The practicum program now has a formal application, interview and hiring process, followed by structured orientation and training supported by an orientation manual and a detailed processing manual which she has made publically available on the archives’ website so other institutions can benefit from them. The student practicum program runs for a full four-month academic term with students normally committing three hours per week for a total of approximately 40 hours per term. While many students only participate for one term, others return for a second term to gain more experience. 

 

Since its inception, over 100 students have benefitted from participating in the practicum program and from working with Mary to obtain the kind of experience that can often make the difference when applying for jobs after graduation. Many program “graduates” have gone on to work in the field in Ontario and beyond. 
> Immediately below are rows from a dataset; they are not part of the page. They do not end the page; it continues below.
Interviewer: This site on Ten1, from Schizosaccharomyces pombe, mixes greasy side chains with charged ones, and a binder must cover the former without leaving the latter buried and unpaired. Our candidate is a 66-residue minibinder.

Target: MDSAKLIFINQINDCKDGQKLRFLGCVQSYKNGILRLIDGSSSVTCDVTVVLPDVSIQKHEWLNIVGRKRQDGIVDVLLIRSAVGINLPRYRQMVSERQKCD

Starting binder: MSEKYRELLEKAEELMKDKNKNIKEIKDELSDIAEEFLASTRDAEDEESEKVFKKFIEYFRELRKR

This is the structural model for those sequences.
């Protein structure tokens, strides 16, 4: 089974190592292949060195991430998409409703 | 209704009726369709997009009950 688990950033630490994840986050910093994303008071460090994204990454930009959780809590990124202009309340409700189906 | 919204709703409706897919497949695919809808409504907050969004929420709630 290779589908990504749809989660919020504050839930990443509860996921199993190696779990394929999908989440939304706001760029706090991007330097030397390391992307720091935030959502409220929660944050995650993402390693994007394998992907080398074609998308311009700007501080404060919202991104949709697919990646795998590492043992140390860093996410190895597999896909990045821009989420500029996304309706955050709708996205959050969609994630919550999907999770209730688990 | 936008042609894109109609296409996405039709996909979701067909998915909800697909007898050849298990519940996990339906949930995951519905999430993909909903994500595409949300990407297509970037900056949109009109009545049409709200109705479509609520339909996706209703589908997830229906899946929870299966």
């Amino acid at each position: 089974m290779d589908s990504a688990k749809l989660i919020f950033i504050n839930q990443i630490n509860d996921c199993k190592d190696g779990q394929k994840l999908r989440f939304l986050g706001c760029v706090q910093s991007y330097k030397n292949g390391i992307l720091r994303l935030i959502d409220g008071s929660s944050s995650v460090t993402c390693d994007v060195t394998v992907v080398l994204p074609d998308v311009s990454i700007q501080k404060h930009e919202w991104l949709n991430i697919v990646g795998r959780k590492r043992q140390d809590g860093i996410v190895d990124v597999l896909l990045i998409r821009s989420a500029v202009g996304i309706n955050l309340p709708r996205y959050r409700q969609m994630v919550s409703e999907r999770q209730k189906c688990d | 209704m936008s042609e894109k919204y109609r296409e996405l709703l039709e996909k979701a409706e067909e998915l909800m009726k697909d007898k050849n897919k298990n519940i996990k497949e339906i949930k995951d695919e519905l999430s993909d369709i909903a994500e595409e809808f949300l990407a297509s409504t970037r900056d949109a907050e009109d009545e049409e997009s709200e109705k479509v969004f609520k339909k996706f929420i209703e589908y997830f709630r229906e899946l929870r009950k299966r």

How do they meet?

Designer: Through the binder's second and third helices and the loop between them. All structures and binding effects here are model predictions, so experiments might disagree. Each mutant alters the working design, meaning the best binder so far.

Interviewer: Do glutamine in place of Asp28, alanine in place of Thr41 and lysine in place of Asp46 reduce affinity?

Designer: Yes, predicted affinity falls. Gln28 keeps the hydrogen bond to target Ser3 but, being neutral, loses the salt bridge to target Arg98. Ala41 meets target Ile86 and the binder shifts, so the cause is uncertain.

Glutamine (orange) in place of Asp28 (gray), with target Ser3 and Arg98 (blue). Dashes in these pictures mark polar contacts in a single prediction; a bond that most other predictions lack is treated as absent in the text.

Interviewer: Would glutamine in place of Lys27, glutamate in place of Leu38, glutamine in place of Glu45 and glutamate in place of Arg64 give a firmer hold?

In the words of her nominator, “from its rudimentary beginnings […] the Congregational Archives student practicum has evolved to become today’s formal, well-structured, and very successful program that provides students with the opportunity to obtain that all-important first practical work experience. It has helped many students gain professional employment and it serves as a model for other institutions. The development and success of the program are the direct result of Mary Kosta’s sense of an unmet need, vision of what could be accomplished, and determination to make it a reality.” 

 

In recognition of her work and the outstanding level of imagination and innovation involved in supporting new members of the archival profession through the student practicum program at the Archives of the Congregation of the Sisters of St. Joseph the AAO is pleased to present Mary Grace Kosta with the James J. Talman Award.